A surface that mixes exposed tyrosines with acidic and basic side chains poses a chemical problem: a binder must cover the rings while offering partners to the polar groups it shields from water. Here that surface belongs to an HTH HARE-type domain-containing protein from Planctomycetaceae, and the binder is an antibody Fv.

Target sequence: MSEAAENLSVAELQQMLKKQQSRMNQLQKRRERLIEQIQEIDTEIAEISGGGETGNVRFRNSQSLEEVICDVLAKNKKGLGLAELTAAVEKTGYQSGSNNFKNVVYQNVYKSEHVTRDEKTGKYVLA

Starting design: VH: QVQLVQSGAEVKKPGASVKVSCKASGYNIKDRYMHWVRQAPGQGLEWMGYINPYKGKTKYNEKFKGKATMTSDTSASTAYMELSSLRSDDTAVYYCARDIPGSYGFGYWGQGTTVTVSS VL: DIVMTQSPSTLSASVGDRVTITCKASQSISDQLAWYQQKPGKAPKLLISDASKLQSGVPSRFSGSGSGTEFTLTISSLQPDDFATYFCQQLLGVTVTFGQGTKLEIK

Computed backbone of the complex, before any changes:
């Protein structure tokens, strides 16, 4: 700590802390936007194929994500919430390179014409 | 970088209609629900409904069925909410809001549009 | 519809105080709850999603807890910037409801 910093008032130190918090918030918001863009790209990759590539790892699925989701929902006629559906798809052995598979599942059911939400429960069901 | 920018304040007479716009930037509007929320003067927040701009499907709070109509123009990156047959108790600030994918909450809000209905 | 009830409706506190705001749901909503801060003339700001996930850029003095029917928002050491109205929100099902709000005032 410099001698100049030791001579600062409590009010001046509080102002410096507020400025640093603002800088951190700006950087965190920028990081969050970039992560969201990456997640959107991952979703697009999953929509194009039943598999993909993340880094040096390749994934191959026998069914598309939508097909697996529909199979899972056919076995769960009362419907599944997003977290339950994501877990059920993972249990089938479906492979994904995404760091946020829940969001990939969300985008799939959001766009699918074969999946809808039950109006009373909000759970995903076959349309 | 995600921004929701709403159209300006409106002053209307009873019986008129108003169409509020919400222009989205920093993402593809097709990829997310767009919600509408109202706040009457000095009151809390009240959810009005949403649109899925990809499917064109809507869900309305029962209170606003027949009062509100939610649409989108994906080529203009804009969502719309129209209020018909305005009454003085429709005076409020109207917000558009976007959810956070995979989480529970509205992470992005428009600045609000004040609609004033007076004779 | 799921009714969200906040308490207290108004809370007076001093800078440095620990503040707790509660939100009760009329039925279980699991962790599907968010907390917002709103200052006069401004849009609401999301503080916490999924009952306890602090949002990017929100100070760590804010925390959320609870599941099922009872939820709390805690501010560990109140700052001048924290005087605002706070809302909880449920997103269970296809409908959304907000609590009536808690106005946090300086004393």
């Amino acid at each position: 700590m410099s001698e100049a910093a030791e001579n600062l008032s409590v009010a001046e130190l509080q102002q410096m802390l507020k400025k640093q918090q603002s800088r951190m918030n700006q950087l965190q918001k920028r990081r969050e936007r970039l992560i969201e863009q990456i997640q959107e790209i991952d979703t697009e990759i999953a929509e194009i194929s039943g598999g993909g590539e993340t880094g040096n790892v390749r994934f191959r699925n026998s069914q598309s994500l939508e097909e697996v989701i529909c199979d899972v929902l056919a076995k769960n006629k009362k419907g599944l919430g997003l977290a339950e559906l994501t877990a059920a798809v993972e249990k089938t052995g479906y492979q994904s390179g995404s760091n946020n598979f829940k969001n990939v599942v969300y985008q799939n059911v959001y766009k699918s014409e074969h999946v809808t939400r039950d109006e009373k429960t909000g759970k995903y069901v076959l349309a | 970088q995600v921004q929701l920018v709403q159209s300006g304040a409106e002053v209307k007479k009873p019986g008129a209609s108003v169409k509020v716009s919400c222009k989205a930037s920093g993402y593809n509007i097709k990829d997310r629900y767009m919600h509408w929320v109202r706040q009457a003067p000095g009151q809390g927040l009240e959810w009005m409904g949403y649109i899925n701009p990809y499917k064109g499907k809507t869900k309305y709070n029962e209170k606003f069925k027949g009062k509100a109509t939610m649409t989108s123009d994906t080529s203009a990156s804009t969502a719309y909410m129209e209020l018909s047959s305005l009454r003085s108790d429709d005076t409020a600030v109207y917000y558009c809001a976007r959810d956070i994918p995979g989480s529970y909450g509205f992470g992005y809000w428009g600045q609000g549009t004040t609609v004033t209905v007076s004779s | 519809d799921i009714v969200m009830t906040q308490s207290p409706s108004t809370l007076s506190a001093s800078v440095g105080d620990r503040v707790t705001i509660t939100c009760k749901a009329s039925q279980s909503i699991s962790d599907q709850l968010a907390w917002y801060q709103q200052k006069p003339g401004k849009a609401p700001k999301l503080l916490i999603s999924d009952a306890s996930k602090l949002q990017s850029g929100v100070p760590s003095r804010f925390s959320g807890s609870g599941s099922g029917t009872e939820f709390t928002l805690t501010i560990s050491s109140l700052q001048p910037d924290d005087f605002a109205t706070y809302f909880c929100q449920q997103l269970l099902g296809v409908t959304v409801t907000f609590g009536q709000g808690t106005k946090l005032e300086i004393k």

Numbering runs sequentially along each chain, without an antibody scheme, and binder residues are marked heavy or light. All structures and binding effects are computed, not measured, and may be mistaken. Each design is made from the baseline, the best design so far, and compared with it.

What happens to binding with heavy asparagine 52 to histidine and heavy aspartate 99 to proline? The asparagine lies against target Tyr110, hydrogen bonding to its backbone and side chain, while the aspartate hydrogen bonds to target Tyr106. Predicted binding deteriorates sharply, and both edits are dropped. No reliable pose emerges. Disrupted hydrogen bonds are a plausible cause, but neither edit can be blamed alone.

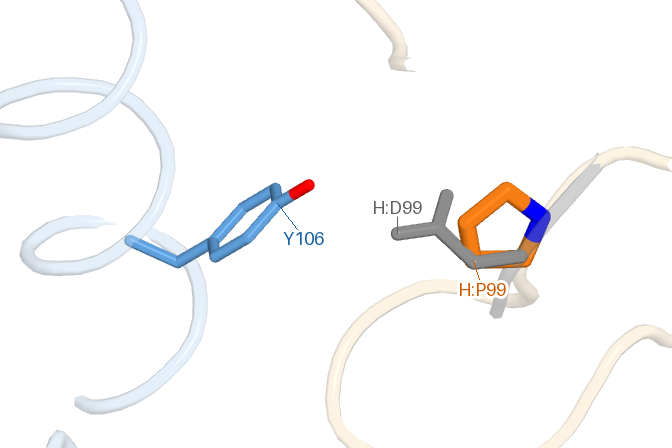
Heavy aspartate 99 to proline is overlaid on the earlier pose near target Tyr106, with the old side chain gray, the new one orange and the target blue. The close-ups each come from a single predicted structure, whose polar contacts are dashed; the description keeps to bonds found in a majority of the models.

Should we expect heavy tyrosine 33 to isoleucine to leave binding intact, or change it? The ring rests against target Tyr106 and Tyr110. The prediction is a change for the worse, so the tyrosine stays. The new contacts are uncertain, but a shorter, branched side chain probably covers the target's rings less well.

______

▸ PROBLEM DETAILS:
Go over the data and return every line that includes the word "binding".

▸ REPLY:
Numbering runs sequentially along each chain, without an antibody scheme, and binder residues are marked heavy or light. All structures and binding effects are computed, not measured, and may be mistaken. Each design is made from the baseline, the best design so far, and compared with it.
What happens to binding with heavy asparagine 52 to histidine and heavy aspartate 99 to proline? The asparagine lies against target Tyr110, hydrogen bonding to its backbone and side chain, while the aspartate hydrogen bonds to target Tyr106. Predicted binding deteriorates sharply, and both edits are dropped. No reliable pose emerges. Disrupted hydrogen bonds are a plausible cause, but neither edit can be blamed alone.
Should we expect heavy tyrosine 33 to isoleucine to leave binding intact, or change it? The ring rests against target Tyr106 and Tyr110. The prediction is a change for the worse, so the tyrosine stays. The new contacts are uncertain, but a shorter, branched side chain probably covers the target's rings less well.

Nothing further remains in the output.